● **Your task**:
From the entries below, list each line with "containing".

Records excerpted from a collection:

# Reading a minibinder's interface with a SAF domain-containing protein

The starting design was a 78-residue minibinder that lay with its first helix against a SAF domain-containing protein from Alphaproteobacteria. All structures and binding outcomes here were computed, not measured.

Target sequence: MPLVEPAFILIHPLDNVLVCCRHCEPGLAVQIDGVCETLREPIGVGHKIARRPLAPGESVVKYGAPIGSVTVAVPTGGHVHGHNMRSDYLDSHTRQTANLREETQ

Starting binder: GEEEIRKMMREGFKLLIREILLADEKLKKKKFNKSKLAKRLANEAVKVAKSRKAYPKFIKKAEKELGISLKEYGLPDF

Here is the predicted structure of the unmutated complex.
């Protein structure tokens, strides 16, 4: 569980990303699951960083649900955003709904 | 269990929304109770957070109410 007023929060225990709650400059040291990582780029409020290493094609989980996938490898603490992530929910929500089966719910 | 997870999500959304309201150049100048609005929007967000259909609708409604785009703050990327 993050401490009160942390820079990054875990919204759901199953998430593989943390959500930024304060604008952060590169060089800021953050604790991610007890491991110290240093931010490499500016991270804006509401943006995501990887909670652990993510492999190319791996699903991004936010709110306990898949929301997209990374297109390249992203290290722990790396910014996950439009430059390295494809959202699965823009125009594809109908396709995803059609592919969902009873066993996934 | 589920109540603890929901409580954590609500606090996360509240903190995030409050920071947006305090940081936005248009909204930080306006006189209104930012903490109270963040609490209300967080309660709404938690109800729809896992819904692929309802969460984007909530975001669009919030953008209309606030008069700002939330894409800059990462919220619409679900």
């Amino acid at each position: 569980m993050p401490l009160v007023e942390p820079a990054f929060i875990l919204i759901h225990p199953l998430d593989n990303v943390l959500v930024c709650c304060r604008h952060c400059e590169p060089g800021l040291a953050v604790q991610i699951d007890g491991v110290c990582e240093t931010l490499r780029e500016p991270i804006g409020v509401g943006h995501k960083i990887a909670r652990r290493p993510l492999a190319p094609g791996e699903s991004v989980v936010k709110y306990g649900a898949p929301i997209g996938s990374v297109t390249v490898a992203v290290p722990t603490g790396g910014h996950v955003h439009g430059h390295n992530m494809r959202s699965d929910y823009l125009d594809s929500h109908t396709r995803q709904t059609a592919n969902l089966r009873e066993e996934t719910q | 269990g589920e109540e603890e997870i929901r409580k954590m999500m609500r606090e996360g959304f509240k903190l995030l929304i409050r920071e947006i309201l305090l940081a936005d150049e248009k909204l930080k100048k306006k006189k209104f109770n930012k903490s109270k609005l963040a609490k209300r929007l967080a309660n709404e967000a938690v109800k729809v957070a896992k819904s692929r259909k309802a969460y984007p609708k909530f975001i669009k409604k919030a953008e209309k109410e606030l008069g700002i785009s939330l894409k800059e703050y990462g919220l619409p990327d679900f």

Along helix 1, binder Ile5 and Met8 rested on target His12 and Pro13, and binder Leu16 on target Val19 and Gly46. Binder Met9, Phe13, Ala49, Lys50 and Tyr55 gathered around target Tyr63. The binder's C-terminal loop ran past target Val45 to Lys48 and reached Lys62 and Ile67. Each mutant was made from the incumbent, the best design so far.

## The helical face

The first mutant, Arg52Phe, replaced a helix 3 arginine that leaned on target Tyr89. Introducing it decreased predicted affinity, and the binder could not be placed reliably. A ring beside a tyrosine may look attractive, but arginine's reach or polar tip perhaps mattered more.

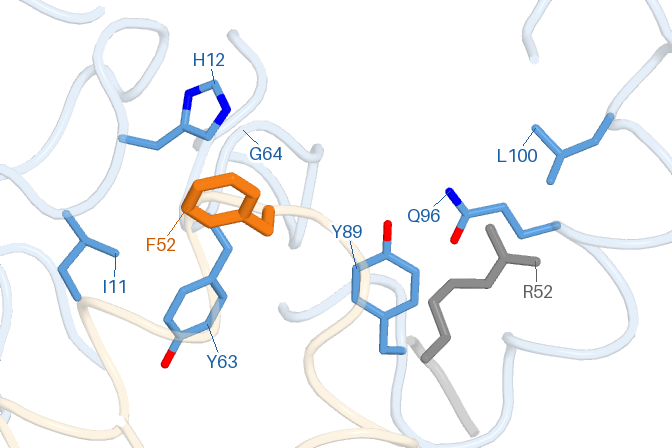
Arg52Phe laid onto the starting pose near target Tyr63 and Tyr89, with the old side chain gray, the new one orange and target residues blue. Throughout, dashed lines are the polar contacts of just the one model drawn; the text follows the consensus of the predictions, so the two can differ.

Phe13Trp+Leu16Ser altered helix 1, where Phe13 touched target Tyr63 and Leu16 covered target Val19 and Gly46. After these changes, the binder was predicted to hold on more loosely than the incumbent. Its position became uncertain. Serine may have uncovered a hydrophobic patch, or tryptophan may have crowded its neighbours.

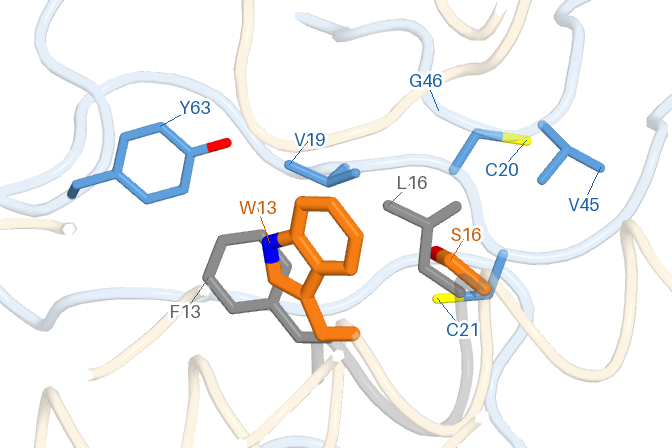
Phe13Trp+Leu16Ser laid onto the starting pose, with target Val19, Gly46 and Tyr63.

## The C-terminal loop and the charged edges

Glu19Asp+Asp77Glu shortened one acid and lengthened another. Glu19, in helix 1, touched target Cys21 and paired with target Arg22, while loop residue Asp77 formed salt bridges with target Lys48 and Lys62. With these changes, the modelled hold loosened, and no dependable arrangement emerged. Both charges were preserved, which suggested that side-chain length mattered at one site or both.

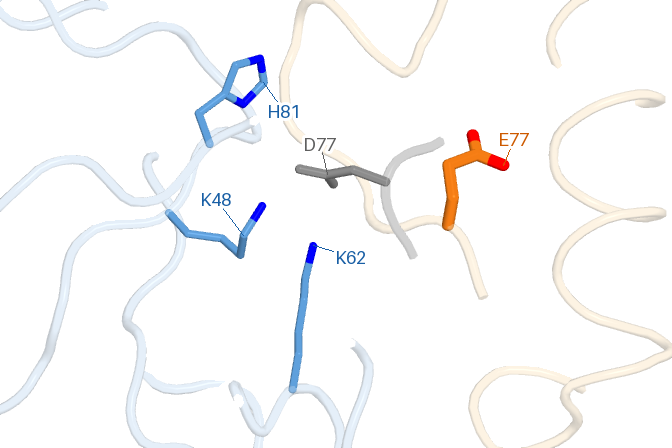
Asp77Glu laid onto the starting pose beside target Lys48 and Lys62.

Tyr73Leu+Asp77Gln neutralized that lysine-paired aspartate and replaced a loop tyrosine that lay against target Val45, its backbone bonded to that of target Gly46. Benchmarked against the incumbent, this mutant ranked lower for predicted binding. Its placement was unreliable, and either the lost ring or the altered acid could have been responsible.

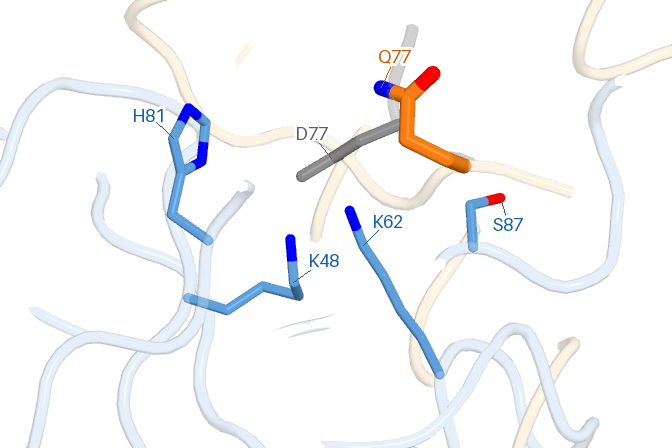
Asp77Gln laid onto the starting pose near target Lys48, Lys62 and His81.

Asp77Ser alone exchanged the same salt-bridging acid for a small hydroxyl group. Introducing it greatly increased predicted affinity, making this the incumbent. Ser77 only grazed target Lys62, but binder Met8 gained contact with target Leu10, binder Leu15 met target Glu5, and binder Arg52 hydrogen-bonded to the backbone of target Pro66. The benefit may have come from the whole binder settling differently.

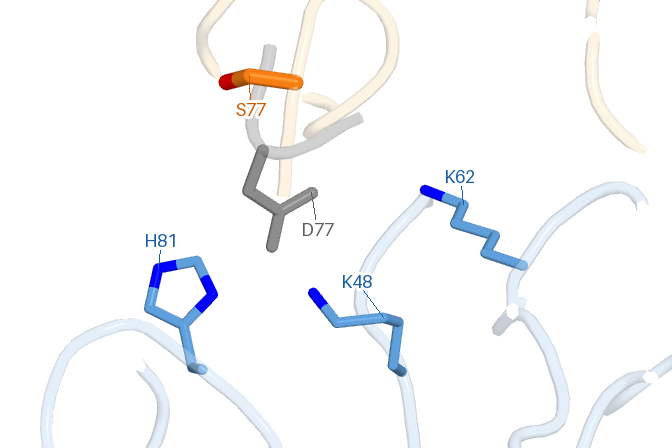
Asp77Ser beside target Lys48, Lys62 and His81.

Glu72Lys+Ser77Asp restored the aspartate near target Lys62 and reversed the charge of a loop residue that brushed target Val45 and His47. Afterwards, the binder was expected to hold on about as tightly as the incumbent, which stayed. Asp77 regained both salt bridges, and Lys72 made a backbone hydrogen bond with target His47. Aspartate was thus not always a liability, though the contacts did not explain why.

● **Response box**:
# Reading a minibinder's interface with a SAF domain-containing protein
The starting design was a 78-residue minibinder that lay with its first helix against a SAF domain-containing protein from Alphaproteobacteria. All structures and binding outcomes here were computed, not measured.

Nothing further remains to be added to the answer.